Others have done landmark studies in mice. In 2013, Richard Tsien at New York University Langone Medical Center found that the hormone improves the clarity of signals in the brain, by reducing the background buzz of neurons and causing those that fire to do so more sharply. A month later, Robert Malenka from Stanford University found that oxytocin and serotonin interact in a part of the brain called the nucleus accumbens, and together make social information more rewarding.

Just this year, Robert Froemke from New York University showed that oxytocin tunes the brains of mother mice to the cries of their pups, by acting on regions involved in hearing. And way back in 2001, Young found something similar: Mice can't tell each other apart if they can't make their own oxytocin, but they regain that ability if you inject the hormone into a brain region called the amygdala.

All of these results support the growing idea that oxytocin makes animals pay more attention to social information in particular, like the call of a youngster or the smell of a stranger. Psychologists imagine a spotlight that shines upon these social cues and makes them more salient. But neuroscientists are defining that process in terms of regions of the brain, the activity of neurons, and the actions of hormones.

“I'm President of the Society for Social Neuroscience, and we're split half-way down the middle between social psychologists who do human work and neuroscientists who do animal work,” says Young. “The goal is to bring these fields together so that the theoretical constructs can meet the neural mechanisms.”
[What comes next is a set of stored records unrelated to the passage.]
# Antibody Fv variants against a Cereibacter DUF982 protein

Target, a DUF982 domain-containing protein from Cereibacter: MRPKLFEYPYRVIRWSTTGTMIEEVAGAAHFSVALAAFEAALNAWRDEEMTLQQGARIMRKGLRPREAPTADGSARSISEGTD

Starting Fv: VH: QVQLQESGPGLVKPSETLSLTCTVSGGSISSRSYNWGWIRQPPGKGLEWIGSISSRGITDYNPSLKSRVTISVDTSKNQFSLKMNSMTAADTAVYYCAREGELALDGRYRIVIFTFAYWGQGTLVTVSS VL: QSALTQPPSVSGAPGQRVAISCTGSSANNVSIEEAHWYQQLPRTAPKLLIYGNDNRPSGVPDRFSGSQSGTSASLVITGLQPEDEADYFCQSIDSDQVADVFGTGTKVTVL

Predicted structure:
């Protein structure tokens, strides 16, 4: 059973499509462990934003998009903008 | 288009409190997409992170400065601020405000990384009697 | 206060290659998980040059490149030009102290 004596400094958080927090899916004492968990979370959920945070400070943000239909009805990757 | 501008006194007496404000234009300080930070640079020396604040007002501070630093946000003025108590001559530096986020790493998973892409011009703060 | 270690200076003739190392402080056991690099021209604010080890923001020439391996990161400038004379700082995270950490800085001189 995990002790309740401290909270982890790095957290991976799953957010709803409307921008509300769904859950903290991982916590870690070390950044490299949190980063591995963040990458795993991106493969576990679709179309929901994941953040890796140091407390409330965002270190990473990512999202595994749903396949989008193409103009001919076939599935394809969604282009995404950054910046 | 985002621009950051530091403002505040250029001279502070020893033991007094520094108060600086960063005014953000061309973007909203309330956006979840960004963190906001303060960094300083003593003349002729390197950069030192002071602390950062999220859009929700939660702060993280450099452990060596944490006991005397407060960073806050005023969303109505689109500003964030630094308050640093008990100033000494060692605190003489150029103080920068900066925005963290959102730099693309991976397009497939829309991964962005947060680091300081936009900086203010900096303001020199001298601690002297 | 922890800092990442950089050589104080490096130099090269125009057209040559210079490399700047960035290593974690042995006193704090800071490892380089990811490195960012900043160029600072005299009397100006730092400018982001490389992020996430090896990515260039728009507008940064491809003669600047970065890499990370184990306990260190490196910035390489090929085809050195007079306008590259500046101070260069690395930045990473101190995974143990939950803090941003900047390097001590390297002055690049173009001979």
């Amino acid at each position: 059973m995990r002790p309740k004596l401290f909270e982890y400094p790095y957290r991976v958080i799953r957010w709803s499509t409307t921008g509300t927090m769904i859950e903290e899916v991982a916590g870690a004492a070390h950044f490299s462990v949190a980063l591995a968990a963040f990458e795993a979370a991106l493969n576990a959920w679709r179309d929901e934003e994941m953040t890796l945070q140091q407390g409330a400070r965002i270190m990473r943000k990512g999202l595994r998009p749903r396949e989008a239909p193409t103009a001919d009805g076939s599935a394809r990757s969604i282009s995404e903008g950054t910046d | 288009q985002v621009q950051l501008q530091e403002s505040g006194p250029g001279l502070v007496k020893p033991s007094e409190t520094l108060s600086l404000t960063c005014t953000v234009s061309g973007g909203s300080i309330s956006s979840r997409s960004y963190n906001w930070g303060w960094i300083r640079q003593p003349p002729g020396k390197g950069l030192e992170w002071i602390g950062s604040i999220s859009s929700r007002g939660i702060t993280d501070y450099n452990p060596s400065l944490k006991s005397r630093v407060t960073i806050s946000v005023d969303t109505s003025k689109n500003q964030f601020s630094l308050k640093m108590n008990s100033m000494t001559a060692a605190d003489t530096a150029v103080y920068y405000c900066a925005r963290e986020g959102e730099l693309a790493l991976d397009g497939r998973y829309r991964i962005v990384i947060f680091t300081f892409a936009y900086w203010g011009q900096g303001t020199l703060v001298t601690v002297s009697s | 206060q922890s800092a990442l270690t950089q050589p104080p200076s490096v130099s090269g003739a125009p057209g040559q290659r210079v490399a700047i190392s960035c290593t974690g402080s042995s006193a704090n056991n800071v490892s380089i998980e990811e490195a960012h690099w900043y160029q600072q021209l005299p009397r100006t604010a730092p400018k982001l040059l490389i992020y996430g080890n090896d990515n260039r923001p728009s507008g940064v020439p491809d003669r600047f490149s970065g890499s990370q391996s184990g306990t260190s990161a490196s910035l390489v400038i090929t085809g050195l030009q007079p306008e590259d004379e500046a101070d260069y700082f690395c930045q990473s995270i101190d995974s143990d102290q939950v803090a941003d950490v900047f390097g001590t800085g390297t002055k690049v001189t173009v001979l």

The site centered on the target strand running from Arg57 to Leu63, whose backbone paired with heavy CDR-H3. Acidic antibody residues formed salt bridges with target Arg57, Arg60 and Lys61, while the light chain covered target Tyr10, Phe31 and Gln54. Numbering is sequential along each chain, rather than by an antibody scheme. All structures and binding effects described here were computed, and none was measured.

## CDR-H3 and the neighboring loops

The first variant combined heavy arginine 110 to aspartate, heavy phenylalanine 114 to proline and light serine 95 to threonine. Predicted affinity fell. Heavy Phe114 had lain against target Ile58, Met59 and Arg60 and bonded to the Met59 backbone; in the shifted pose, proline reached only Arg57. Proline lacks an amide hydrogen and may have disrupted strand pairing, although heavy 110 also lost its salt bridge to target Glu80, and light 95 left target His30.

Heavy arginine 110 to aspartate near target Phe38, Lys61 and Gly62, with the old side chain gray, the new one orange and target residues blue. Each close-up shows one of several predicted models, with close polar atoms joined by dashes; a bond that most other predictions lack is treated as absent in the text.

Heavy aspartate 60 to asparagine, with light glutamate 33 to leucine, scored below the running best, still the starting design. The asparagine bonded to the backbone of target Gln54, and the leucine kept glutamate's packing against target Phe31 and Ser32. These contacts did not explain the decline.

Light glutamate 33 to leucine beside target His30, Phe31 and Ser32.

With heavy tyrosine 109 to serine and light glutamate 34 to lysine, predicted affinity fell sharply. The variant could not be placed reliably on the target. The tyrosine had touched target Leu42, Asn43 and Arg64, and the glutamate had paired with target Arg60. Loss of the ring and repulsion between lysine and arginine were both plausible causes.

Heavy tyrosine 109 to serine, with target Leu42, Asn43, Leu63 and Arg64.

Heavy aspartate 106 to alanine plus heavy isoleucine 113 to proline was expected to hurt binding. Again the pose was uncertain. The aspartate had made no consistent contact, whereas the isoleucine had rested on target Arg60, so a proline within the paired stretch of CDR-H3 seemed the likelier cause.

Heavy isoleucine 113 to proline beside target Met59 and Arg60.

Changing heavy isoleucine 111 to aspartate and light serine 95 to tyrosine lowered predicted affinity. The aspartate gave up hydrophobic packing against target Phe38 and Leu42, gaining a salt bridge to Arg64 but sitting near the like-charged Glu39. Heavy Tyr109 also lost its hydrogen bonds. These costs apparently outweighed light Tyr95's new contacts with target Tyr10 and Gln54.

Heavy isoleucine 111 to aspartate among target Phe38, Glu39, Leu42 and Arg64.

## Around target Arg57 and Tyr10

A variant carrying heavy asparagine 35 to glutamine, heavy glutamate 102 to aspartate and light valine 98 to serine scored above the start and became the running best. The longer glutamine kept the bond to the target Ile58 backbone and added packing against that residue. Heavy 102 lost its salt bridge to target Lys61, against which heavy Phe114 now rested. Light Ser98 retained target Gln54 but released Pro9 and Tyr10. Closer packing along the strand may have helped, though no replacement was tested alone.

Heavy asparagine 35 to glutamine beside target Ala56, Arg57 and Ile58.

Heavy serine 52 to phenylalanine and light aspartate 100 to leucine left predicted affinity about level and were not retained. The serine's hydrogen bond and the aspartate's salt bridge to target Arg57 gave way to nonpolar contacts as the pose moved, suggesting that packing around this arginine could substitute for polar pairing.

This will be especially important if clinicians want to use oxytocin to help people with autism to form stronger social bonds with their peers. That's a theoretically sound idea, but clinical trials have found mixed effects. In some, children with autism become more socially responsive after inhaling the hormone; in others, nothing happens. These differences probably reflect the hormone's contextual nature, which becomes incredibly important when thinking about how to use it.
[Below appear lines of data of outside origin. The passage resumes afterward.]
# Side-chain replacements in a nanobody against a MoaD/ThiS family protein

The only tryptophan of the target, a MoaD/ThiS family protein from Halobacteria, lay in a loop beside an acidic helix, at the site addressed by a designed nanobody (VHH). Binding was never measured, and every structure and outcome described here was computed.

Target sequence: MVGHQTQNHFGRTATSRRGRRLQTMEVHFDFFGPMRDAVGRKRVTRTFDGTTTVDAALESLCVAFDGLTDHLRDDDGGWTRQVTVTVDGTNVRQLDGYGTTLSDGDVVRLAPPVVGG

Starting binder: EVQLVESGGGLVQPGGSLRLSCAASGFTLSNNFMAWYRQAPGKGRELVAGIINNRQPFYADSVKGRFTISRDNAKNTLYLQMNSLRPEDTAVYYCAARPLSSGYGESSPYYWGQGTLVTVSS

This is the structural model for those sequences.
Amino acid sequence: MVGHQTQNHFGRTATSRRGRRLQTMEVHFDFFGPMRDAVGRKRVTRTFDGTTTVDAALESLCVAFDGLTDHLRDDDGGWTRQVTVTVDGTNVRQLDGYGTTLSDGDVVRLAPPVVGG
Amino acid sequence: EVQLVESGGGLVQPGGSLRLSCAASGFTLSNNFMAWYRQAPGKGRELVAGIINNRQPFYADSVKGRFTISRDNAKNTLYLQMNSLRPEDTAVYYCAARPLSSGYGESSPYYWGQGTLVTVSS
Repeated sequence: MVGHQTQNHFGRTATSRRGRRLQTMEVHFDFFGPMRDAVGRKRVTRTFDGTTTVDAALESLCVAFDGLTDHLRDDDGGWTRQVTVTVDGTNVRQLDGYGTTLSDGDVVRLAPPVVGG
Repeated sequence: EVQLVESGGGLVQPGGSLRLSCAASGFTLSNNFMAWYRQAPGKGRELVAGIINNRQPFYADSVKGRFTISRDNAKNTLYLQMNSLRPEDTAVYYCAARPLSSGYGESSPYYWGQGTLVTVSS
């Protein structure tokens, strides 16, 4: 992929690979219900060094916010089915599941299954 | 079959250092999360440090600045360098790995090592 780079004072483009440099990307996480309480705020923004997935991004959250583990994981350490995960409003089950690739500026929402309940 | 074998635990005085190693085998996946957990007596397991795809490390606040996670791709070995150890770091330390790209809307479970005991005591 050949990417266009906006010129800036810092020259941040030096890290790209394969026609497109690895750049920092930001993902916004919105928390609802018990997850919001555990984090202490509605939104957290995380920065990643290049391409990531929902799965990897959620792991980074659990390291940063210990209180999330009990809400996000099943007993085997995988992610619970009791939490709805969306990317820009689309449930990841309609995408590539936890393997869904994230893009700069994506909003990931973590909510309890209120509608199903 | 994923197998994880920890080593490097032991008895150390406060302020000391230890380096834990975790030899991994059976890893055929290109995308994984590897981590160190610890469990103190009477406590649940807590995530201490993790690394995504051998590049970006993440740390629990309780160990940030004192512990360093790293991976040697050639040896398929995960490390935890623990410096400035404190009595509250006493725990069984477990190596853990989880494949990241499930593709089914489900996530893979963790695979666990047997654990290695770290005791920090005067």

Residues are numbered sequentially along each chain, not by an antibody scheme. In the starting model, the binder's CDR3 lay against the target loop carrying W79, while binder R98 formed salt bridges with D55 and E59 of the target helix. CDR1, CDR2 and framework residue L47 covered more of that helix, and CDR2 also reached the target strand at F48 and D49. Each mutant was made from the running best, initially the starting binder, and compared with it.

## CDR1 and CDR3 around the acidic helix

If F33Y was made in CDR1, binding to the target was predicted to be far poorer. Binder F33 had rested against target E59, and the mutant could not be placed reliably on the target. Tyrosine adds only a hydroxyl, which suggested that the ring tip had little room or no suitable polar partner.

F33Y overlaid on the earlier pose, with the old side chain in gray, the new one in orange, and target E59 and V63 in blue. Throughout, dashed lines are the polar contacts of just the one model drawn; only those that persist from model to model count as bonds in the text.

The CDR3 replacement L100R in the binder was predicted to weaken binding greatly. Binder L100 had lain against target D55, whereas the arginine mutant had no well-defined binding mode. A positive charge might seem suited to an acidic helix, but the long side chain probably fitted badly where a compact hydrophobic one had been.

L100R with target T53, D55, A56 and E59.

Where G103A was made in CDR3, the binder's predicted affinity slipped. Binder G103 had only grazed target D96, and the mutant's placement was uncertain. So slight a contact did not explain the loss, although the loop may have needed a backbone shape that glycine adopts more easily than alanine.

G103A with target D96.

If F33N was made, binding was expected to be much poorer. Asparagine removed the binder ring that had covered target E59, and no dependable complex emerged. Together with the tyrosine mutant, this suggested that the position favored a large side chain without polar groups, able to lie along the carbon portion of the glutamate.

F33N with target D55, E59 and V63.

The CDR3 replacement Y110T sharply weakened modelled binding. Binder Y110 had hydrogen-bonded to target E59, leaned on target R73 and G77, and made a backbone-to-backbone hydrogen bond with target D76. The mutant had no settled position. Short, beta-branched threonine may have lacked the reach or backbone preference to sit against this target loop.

“Say a child with autism takes oxytocin before they get on a school bus, and a kid on the bus makes fun of him,” says Young. “If oxytocin increases the salience of social stimuli, that's not going to make him better. That's going to increase the salience of [the bullying.] But if you combine oxytocin with therapy that encourages appropriate social behavior, the child might pay more attention to the therapist and their reward system might be more activated. That might make the therapy more effective.”

Then, there's a question of dose. Last year, an Italian team showed that mice become less sociable if they inhale oxytocin regularly, for long periods of time. It seems that over-stimulating the brain's oxytocin receptors can be worse than not stimulating them at all. So, what would happen if children took daily doses of the hormone in an attempt to improve their social behavior?

This is why the neuroscience of oxytocin is so important. The inaccurately named “moral molecule” is still more of a mystery molecule, despite decades of work. And that mystery needs to be solved before it finds its way into the clinic.